D’après le service de l’observation et des statistiques du ministère de l’Écologie, « des pesticides sont présents dans la quasi-totalité des cours d’eau français ».

En 2013, 92 % des points de surveillance font état de la présence d’une au moins de ces substances, les rares bassins exempts de pesticides se concentrant dans les zones montagneuses ou dans les zones dont l’agriculture est peu intensive.

La contamination est le fait d’une grande diversité de substances, avec, dans plus de la moitié des cas, au moins 10 pesticides différents retrouvés.

À l’exception de l’AMPA, les teneurs des 15 pesticides les plus fréquemment détectés dans les cours d’eau de France métropolitaine sont en moyenne inférieures à 0,1 μg/l, seuil de potabilité par pesticide, mais des pics importants sont relevés localement, en lien avec les zones de grandes cultures.

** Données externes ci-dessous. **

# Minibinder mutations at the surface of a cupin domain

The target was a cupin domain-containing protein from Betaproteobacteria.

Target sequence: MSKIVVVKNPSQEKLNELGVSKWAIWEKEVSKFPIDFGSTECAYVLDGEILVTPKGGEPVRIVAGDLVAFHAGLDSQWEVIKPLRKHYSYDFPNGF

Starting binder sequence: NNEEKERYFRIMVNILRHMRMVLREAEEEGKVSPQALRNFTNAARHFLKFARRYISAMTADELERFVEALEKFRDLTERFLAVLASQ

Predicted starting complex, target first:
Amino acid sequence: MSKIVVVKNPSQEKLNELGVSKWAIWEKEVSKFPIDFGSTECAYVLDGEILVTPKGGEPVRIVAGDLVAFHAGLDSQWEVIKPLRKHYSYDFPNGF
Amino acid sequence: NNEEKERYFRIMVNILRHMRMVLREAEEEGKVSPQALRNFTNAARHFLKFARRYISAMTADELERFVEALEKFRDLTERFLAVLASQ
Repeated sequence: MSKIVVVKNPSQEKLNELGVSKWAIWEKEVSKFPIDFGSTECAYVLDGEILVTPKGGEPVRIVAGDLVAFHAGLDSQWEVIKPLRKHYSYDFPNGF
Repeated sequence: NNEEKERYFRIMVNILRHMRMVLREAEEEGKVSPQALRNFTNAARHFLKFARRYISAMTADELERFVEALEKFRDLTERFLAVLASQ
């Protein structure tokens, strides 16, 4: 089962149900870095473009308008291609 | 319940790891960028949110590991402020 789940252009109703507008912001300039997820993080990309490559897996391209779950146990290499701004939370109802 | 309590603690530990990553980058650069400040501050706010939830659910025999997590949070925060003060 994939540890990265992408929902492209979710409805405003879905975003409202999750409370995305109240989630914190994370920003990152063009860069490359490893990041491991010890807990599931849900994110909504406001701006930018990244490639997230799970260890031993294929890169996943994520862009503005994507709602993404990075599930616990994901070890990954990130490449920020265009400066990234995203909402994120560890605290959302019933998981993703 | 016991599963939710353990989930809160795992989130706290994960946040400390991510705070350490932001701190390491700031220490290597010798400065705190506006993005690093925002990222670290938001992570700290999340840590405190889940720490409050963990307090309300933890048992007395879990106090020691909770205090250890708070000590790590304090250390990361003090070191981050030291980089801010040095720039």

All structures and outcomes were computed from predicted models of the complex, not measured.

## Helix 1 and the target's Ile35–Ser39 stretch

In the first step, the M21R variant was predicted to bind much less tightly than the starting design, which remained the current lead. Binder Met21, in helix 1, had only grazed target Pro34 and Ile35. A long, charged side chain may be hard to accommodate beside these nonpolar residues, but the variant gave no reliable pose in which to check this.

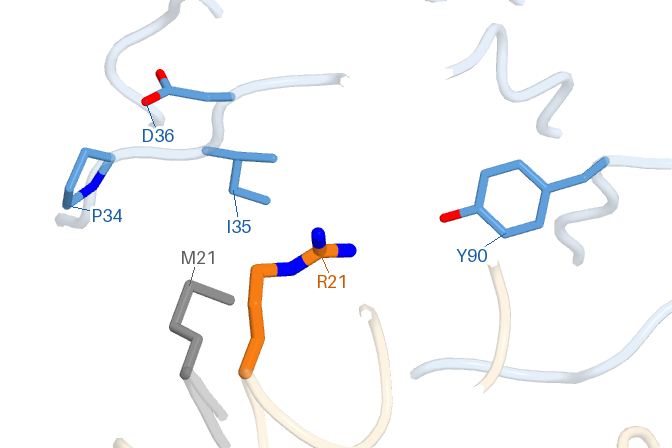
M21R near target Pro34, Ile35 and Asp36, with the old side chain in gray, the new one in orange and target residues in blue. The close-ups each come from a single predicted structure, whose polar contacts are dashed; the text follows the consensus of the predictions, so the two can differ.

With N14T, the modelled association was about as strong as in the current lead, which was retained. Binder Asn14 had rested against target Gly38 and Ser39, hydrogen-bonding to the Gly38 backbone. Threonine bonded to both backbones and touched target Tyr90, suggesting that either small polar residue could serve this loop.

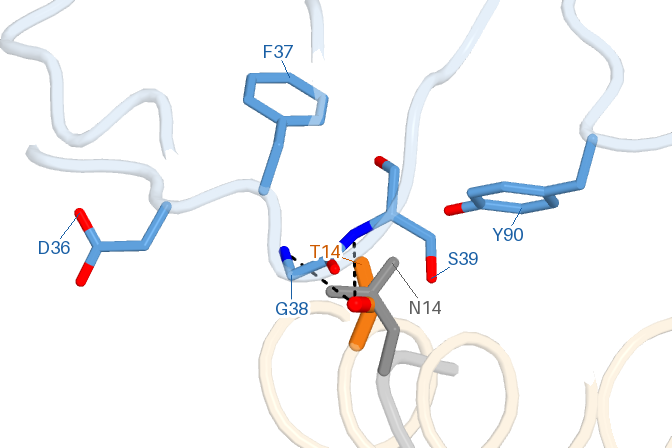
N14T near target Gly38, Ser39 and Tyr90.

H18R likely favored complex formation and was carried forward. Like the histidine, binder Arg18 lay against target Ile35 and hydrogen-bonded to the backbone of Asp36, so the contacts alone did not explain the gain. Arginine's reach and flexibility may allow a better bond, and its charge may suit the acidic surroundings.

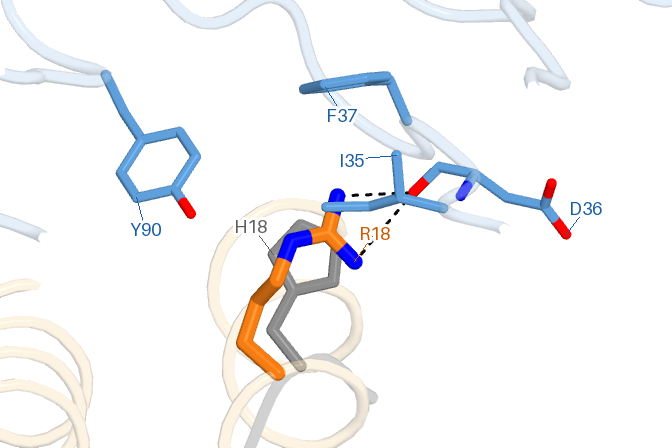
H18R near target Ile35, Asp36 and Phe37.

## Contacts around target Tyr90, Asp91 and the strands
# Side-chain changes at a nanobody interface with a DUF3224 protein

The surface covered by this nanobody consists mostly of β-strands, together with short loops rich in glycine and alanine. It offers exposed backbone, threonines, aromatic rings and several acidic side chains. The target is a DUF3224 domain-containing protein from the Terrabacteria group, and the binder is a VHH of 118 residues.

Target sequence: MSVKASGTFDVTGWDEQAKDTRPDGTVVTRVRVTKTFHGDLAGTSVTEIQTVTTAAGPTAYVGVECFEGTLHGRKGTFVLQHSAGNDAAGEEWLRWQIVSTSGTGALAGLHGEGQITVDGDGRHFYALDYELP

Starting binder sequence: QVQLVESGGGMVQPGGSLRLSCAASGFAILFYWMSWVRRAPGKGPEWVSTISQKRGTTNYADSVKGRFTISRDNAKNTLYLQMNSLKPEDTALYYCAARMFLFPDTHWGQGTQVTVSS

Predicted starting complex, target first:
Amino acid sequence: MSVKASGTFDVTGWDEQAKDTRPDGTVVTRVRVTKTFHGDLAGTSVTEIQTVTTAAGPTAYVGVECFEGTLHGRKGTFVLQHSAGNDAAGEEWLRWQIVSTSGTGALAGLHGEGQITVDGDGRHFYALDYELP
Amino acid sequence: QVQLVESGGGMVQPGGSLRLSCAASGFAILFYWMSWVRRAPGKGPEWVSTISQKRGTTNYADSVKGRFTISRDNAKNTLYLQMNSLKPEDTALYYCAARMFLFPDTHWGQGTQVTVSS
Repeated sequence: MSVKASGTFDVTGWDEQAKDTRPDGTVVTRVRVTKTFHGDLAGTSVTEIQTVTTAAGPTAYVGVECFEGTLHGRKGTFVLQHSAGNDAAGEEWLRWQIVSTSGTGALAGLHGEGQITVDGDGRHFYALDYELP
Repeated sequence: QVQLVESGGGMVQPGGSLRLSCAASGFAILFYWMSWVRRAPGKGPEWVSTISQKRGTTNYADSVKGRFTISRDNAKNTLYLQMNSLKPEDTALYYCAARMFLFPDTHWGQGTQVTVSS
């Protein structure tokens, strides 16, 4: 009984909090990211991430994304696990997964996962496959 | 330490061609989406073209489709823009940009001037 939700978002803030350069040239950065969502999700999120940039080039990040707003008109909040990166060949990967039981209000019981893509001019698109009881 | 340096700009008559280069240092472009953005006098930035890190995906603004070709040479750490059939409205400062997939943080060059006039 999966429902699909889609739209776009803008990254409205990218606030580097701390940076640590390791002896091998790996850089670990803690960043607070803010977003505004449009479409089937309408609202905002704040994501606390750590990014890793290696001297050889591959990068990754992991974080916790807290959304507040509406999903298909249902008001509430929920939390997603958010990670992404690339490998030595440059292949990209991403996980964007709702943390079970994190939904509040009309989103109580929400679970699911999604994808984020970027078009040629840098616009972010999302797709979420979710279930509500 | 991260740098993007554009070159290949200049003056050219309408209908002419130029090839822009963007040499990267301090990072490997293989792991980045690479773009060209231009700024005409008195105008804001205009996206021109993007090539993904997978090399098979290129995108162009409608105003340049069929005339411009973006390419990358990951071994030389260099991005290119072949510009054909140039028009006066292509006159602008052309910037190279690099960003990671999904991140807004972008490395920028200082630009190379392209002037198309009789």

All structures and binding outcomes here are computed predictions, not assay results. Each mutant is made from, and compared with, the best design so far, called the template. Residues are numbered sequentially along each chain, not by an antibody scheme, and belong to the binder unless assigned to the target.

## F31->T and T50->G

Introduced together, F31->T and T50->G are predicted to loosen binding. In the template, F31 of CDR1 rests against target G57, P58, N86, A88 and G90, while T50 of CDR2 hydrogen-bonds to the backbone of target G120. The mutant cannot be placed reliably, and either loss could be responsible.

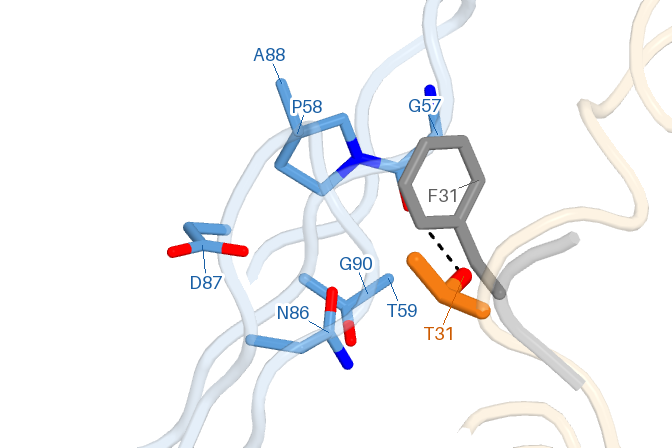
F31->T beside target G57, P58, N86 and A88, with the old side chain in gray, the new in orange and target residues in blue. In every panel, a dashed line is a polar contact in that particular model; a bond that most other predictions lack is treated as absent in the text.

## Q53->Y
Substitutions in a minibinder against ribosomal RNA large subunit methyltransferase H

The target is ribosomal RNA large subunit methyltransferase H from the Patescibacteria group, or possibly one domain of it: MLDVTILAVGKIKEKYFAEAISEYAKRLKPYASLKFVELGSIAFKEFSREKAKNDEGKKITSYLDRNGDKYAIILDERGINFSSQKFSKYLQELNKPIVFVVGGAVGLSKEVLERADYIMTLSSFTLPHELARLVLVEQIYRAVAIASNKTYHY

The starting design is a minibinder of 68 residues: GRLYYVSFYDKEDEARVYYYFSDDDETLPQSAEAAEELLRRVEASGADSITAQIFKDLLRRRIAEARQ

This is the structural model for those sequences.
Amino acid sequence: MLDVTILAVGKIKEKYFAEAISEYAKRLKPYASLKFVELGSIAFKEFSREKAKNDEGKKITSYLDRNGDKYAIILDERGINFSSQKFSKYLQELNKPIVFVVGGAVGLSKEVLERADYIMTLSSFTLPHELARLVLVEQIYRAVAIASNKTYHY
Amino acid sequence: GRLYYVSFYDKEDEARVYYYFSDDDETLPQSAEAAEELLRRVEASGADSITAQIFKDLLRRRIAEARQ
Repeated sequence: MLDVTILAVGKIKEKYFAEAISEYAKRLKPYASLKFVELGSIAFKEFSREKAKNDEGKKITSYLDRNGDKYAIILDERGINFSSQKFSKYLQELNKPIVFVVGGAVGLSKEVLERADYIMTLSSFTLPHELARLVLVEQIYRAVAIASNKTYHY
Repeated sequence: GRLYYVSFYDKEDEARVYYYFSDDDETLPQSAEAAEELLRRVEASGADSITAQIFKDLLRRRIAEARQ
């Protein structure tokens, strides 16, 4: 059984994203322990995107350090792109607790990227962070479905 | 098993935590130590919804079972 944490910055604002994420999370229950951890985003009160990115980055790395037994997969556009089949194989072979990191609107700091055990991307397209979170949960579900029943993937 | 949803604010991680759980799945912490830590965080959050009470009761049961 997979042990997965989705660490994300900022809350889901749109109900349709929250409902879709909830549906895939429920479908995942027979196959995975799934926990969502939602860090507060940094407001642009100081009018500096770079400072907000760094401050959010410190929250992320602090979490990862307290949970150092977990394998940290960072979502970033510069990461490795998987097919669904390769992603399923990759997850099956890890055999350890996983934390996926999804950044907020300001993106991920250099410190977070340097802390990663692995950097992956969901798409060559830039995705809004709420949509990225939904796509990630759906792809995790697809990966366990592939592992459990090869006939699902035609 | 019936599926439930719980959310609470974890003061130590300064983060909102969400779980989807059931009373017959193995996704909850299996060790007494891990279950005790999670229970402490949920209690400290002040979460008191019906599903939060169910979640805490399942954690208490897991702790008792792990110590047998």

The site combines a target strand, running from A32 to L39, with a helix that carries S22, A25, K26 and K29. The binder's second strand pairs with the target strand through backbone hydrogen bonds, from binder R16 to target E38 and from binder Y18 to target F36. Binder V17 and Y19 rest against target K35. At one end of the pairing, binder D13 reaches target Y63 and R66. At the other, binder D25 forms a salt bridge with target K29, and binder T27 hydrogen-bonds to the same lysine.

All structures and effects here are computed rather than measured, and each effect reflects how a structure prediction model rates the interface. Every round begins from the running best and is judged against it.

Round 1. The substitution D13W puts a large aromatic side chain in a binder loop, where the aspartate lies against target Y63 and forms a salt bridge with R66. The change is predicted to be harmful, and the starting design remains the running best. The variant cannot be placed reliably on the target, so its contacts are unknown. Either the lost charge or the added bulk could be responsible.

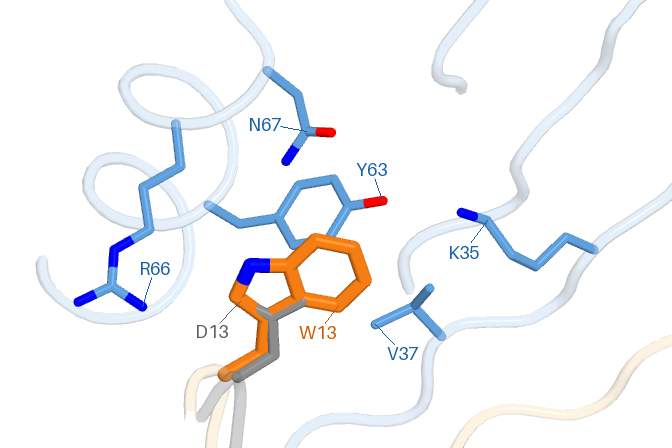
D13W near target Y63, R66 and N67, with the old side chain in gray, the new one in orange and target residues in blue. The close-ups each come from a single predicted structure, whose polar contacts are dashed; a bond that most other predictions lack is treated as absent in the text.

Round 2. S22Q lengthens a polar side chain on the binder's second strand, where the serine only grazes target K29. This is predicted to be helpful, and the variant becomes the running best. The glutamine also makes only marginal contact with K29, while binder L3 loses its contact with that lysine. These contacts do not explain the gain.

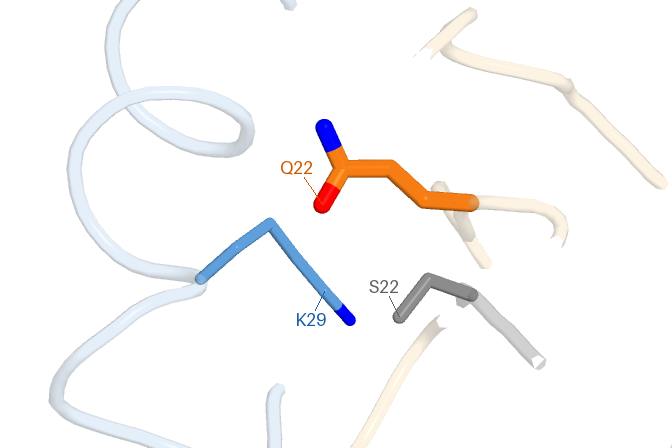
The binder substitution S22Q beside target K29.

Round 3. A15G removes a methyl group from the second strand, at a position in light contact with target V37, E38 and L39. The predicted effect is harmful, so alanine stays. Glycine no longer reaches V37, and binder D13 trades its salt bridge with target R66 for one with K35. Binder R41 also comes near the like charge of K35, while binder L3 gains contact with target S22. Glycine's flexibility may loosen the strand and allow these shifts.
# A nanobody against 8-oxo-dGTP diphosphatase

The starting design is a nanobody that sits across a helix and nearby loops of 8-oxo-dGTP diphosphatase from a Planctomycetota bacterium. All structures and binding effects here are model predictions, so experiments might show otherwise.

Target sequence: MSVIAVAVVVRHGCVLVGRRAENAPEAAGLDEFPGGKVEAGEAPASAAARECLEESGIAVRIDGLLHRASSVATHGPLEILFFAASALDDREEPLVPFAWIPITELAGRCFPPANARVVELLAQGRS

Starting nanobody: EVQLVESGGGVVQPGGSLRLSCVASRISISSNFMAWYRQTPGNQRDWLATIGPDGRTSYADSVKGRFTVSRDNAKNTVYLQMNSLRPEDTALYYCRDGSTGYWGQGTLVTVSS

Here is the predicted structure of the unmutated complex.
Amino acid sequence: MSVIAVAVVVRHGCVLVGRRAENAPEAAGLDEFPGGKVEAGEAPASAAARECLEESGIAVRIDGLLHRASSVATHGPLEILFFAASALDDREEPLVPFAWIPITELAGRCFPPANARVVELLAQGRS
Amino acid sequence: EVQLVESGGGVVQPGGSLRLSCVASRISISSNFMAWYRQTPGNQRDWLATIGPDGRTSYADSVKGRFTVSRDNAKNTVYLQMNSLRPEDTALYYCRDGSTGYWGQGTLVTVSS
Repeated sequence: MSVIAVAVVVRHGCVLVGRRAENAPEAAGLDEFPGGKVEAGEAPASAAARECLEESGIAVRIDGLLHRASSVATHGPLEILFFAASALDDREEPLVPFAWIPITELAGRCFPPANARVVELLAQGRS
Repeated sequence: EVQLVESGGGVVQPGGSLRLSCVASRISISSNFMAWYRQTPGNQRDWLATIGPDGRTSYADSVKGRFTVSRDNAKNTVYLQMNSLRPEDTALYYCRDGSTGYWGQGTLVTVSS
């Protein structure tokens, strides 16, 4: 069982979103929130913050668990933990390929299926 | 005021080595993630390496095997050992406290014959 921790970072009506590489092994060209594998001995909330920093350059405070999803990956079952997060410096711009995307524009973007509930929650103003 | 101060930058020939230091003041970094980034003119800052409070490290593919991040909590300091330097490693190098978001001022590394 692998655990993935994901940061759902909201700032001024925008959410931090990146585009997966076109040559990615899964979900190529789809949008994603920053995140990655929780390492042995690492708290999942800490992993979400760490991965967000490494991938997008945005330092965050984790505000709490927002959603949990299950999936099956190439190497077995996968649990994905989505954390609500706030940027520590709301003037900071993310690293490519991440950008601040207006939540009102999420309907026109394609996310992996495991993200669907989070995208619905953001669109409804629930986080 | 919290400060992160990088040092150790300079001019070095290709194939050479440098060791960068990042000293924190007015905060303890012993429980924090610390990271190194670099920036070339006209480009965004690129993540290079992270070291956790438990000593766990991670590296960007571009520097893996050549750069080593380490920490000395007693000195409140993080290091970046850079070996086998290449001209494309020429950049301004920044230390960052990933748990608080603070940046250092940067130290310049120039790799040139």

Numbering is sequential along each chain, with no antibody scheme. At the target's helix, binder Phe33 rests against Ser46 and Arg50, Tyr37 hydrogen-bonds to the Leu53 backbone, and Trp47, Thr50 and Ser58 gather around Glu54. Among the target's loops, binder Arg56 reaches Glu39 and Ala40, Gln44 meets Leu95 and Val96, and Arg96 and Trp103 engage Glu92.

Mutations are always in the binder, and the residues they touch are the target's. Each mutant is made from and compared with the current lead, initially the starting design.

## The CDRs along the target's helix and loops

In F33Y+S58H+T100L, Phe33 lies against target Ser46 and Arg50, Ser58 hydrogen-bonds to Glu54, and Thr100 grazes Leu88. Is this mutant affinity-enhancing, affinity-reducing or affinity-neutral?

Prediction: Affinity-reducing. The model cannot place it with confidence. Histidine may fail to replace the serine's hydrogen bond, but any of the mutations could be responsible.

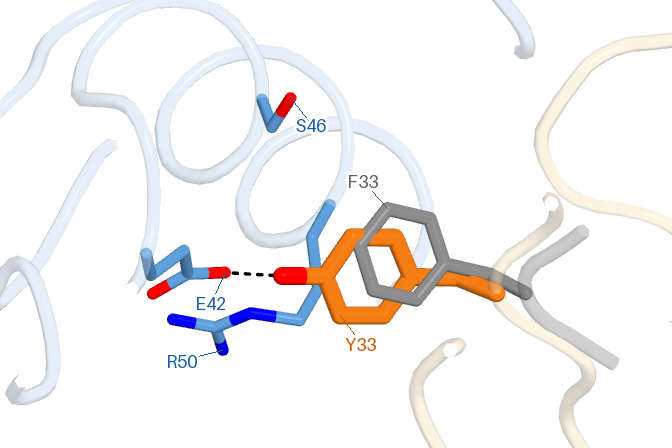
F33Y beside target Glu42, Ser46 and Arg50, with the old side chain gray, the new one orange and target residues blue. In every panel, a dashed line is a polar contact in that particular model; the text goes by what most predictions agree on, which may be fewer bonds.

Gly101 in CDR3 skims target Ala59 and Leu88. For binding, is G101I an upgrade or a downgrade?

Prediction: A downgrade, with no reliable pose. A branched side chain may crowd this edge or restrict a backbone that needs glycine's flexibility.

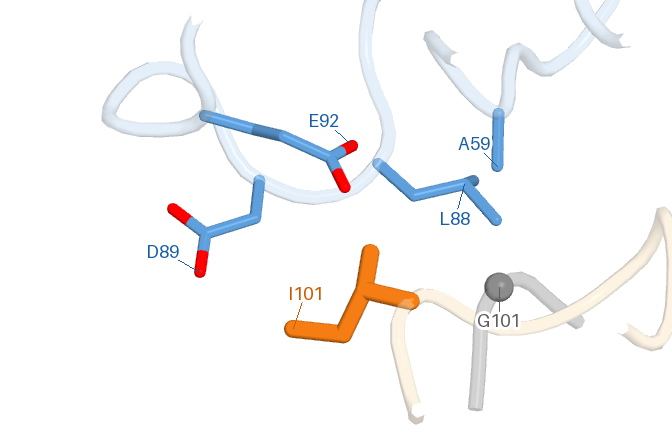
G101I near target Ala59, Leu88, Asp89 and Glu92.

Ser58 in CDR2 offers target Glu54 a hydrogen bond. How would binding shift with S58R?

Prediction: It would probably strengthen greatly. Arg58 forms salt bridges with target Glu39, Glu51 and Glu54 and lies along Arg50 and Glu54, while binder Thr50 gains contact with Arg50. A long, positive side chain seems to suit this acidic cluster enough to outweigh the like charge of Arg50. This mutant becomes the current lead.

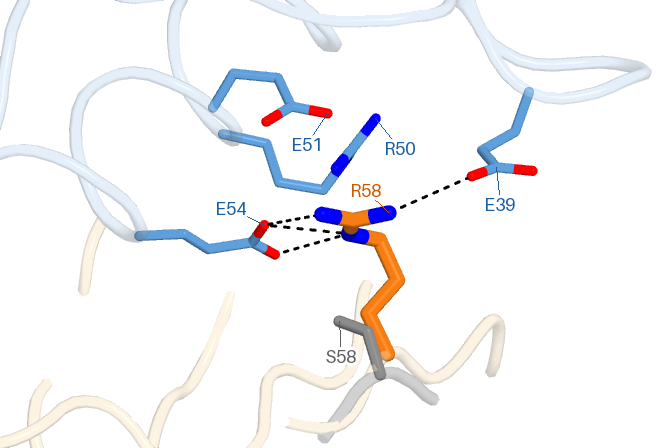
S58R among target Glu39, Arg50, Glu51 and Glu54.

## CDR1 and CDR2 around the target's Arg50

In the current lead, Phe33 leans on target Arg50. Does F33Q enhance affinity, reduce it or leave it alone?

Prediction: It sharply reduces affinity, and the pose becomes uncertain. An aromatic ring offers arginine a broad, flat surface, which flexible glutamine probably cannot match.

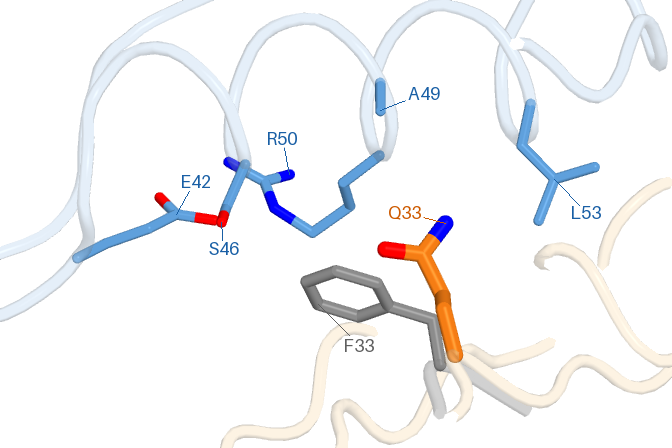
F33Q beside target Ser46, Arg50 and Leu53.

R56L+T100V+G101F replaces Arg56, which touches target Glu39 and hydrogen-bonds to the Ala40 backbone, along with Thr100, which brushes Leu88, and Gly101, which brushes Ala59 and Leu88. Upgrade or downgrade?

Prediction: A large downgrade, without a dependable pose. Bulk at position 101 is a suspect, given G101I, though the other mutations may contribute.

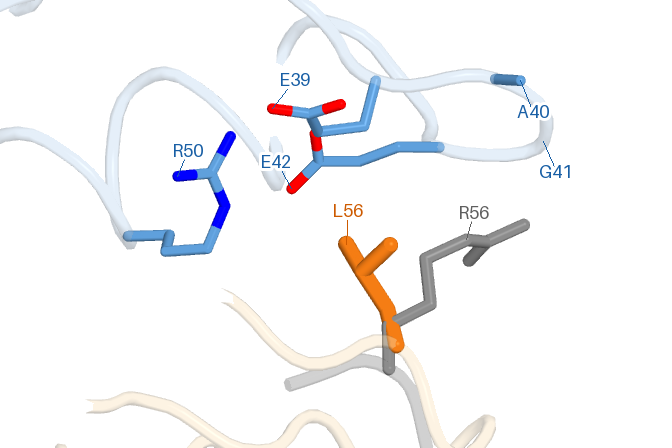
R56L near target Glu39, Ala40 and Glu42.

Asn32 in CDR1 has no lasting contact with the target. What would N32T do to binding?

Les pesticides incriminés sont souvent les mêmes d’année en année, principalement des herbicides en France métropolitaine et plutôt des insecticides dans les départements d’outre-mer. Certains, utilisés de longue date mais interdits depuis, persistent dans les milieux aquatiques des années après leur retrait.

2013 se démarque des bilans précédents par la présence plus marquée dans les cours d’eau de France métropolitaine d’imidaclopride, insecticide néonicotinoïde.